Eu já bem sentada e entra um senhor com alguma idade, escoltado por alguém que se prontificou a indicar-lhe o seu lugar. Viaja sozinho, ao meu lado, do outro lado do corredor, o mesmo que inadvertidamente impediu durante uns longos minutos, até conseguir tirar do ombro o pesado saco reutilizável de compras que trazia, cheio de outros sacos de plástico não tão reutilizáveis assim.
Uns 10 min depois do comboio partir, toca um telemóvel, num toque estridente que só pára quando o senhor consegue finalmente tirá-lo do bolso da camisa de xadrez. Alguém preocupado do outro lado, que logo é tranquilizado com um “já vou a caminho”, “está a correr tudo bem até agora”, “as pessoas são simpáticas, até me vieram trazer ao meu lugar!”
[Sorrio e pego na caneta]
O senhor da CP (será o maquinista?) dá-nos as boas vindas em não-sei-quantas línguas (espetáculo, muito à frente!) e deseja-nos boa viagem (e eu só imagino a minha Mizé a fazer gestos, sabe-se lá porquê…)
[Silêncio]
Esta carruagem está a portar-se muito bem (ou muito mal que isto assim não tem piadinha nenhuma…)
Bem, na falta de inspiração cá dentro, viro-me para fora (por alguma razão opto sempre por um lugar à janela). Tantos quintais desperdiçados…! É só entulho. Muitos dariam belos jardins mas esta mania humana de acumular em vez de “arrumar”…

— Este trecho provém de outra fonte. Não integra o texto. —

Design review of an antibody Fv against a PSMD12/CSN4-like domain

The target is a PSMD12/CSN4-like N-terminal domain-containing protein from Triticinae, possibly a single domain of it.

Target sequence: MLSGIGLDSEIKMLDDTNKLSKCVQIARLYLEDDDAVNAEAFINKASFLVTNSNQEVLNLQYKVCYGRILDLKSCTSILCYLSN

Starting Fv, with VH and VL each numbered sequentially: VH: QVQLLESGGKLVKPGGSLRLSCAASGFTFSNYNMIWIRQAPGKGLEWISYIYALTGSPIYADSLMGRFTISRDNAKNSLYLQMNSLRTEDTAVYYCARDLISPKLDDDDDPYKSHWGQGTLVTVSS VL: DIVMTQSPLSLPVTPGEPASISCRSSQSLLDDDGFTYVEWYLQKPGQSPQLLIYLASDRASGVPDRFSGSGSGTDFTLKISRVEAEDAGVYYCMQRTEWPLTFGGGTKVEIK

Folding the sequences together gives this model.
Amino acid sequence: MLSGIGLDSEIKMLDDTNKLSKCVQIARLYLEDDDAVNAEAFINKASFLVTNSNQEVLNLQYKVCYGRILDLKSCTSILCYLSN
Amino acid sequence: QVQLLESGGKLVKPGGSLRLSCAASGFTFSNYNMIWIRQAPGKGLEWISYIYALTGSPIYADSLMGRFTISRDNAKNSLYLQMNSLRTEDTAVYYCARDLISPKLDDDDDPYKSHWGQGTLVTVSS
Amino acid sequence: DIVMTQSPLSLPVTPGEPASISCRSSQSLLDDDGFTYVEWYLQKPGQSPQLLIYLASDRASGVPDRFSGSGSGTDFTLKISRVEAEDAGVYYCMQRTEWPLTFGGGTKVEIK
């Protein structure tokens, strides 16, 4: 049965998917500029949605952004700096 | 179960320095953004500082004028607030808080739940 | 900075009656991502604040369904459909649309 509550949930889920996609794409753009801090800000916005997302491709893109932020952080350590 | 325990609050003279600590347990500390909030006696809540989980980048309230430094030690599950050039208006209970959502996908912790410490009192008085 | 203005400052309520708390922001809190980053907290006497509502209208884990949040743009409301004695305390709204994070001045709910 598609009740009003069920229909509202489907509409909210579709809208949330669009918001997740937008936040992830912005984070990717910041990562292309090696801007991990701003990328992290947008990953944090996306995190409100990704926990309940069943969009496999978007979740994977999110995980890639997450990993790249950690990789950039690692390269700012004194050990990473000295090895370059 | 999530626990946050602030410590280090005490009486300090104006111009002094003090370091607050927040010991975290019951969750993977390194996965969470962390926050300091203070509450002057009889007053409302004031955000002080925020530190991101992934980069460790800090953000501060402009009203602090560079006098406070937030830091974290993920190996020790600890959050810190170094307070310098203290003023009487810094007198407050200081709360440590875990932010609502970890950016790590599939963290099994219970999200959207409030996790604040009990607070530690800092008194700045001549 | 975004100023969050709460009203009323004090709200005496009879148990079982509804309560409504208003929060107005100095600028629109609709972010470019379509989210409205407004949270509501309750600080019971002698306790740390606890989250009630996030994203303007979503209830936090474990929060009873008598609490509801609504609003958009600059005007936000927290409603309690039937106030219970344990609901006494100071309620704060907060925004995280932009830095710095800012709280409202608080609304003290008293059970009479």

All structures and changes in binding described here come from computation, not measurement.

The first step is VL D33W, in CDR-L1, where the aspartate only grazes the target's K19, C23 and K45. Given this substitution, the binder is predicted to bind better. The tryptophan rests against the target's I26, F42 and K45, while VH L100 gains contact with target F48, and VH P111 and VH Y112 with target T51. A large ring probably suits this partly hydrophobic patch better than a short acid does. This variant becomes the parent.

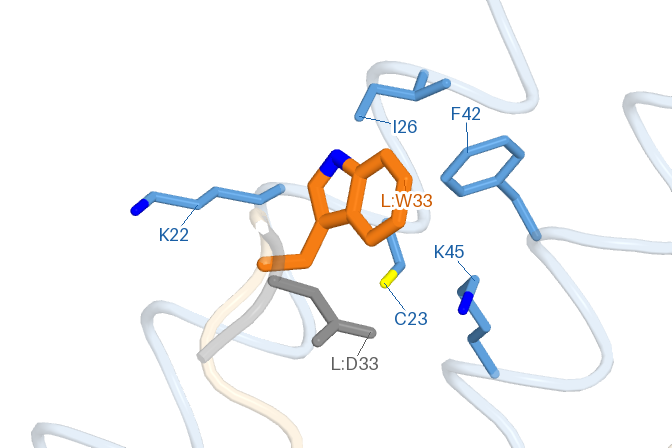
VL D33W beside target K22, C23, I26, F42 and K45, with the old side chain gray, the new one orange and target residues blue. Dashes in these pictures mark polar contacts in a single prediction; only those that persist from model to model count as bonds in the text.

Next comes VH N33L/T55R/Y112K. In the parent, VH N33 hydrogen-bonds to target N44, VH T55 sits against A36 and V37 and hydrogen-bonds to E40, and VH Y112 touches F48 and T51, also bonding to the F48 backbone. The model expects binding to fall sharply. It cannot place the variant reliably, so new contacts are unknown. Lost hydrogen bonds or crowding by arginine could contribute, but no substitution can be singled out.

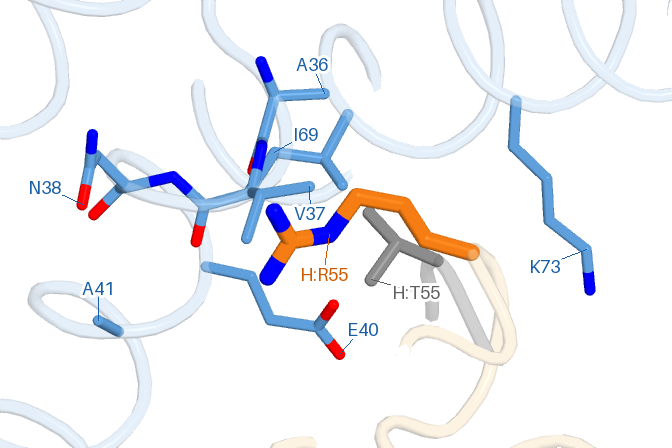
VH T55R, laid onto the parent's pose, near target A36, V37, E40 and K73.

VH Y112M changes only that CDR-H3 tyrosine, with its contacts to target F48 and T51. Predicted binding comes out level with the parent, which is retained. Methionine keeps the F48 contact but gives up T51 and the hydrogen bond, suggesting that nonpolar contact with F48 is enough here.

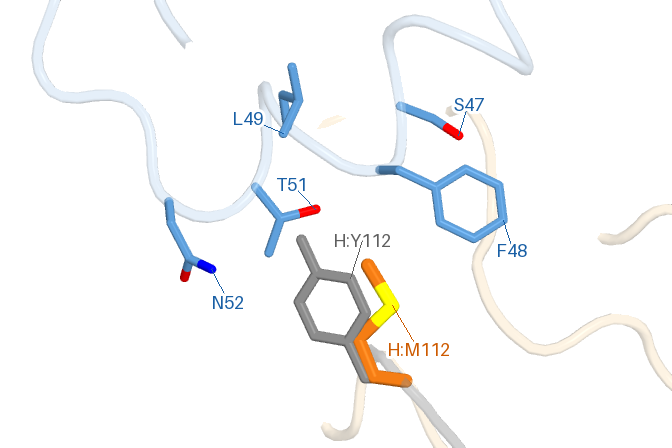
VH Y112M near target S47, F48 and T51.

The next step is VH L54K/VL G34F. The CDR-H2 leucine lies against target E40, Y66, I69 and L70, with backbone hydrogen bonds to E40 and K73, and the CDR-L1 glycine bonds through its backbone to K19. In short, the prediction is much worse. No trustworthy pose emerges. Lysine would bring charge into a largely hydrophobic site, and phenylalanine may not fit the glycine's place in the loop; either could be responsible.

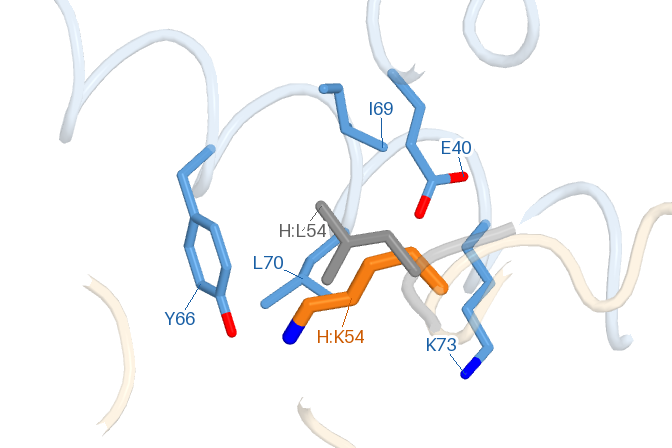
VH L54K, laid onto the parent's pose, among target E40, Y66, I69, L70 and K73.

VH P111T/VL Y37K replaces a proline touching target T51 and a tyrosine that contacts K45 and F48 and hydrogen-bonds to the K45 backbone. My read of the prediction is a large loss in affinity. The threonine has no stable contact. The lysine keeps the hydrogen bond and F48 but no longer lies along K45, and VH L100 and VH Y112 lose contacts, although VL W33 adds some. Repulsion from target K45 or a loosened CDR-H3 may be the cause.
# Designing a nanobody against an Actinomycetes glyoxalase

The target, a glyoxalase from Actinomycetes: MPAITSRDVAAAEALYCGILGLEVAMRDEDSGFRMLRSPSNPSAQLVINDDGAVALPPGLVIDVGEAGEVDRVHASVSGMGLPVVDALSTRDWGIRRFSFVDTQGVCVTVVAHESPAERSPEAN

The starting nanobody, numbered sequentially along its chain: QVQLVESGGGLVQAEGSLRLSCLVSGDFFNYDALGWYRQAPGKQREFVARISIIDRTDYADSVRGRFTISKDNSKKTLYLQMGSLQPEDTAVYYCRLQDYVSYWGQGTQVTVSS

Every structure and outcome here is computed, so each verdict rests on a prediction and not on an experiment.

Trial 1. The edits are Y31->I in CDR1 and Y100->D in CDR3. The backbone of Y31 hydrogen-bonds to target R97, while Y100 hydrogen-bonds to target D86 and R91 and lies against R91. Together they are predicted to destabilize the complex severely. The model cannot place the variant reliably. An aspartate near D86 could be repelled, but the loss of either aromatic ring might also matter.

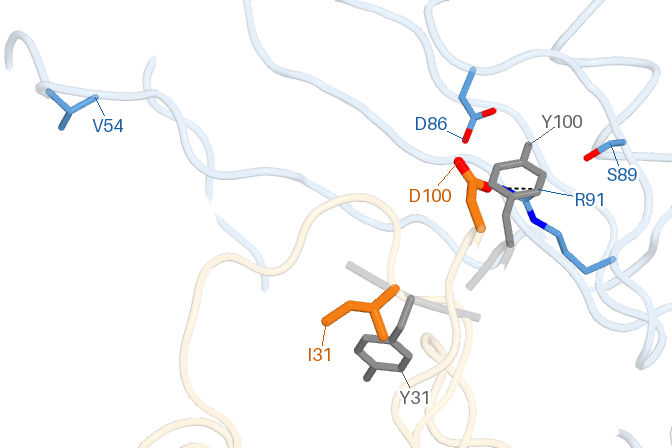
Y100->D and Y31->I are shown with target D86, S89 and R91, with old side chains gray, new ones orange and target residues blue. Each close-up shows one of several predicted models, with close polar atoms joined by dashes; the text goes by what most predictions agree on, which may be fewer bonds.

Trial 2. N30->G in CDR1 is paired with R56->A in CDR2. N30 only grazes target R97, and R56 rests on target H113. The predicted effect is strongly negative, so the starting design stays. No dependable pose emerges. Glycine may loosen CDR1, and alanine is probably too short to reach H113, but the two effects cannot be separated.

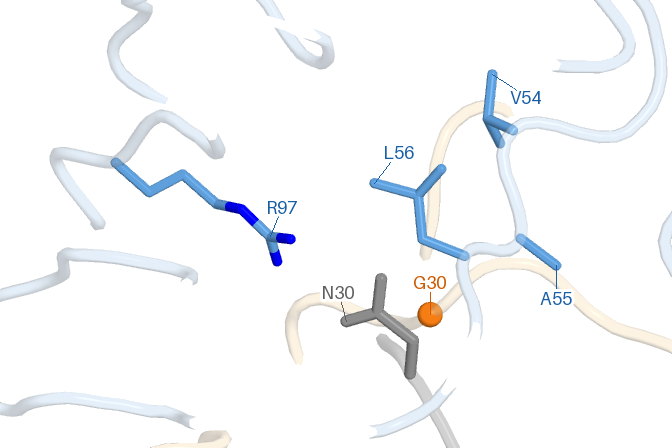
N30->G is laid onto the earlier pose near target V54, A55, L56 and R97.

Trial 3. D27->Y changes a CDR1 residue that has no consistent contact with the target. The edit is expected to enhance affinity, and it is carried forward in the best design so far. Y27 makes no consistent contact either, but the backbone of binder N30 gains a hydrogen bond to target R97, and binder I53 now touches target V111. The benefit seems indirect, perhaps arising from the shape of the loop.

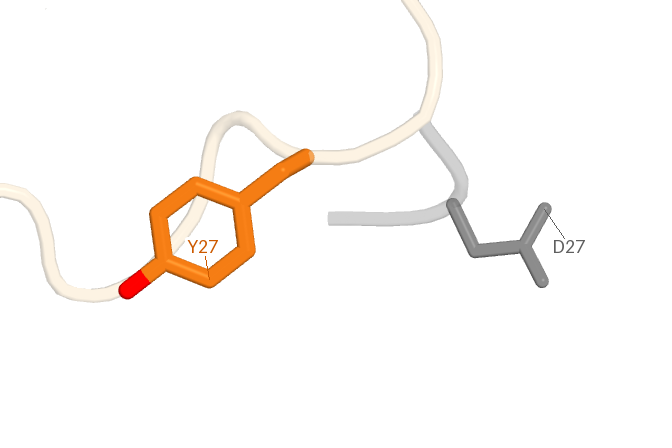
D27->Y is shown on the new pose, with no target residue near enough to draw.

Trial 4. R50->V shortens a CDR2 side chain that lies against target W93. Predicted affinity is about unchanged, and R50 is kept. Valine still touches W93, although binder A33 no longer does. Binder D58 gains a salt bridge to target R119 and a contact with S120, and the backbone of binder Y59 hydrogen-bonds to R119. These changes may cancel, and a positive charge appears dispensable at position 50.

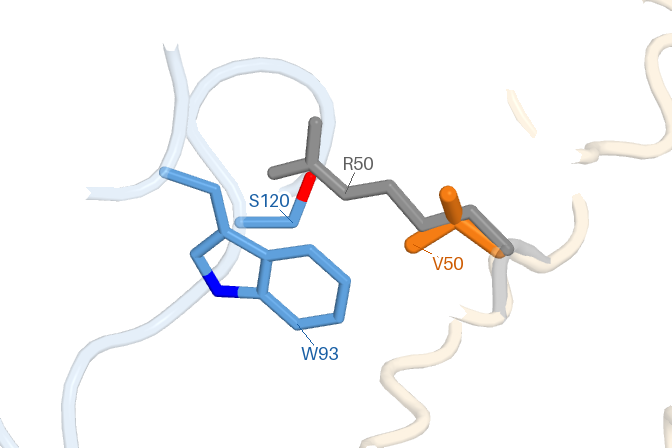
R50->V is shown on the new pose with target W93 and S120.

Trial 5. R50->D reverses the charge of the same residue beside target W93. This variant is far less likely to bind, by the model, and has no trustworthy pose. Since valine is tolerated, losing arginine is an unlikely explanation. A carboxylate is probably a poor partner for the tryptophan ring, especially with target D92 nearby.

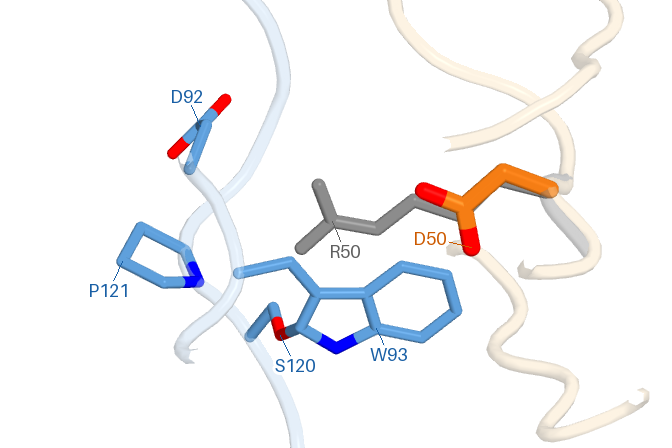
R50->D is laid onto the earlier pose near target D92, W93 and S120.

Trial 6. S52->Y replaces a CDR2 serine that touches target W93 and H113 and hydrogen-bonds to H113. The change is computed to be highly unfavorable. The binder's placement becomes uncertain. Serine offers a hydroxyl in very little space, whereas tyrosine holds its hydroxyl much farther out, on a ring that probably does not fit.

Paragem algures e eis que o lugar, antes livre, ao meu lado, passa à categoria de ocupado. Um “engomadinho” morenaço que se senta cumprimentando-me com um “boa tarde”. Um troley de low cost aos pés, dois telemóveis poisados na mesa de apoio, tablet e revistas na mão. Poisa também as revistas, consulta qualquer coisa no tablet. Poisa agora o tablet, agarra-se ao telemóvel. É só “plins”, entre risos. (Se eu conseguisse ler as mensagens, isto ficava já mais interessante…)
Entretanto, está uma miúda sentada algures, cuja idade não deduzo pela voz que é só o que alcanço dela, numa chamada em alta voz, aparentemente a jogar qualquer coisa com qualquer outra miúda, à distância. Viva a tecnologia! (Ou não…)
“Alte”, e pára o comboio! (Riam-se que esta “paragem” foi mesmo só para isso… Perceberam?)
Prossegue-se a viagem e o silêncio é quebrado, à minha frente, pelas críticas ao (mau) funcionamento do ar condicionado (está um calor que não se pode).
“Isto só interessa o dinheiro (…) eu também trabalhei 46 anos e nós temos que atender o outro o melhor possível, sejam doutores ou não. Tem que haver respeito. Tem que haver regras.” E as críticas logo passam para as situações a que assistia enquanto ainda trabalhava.
Ao meu lado, o morenaço passa os olhos a fugir por um artigo da “Sábado” sobre o Ângelo Rodrigues “bufando” com um certo desprezo. Devias pelo menos ler o artigo antes de virares a página com essa nuvem de censura a pairar sobre a cabeça, a mesma que paira sobre a “santa” sociedade (penso eu, com os meus botões). Deixem o rapaz em paz. Ninguém é perfeito e só o próprio poderá dizer de sua justiça como isto aconteceu. Que recupere, é o que desejo. Adiante…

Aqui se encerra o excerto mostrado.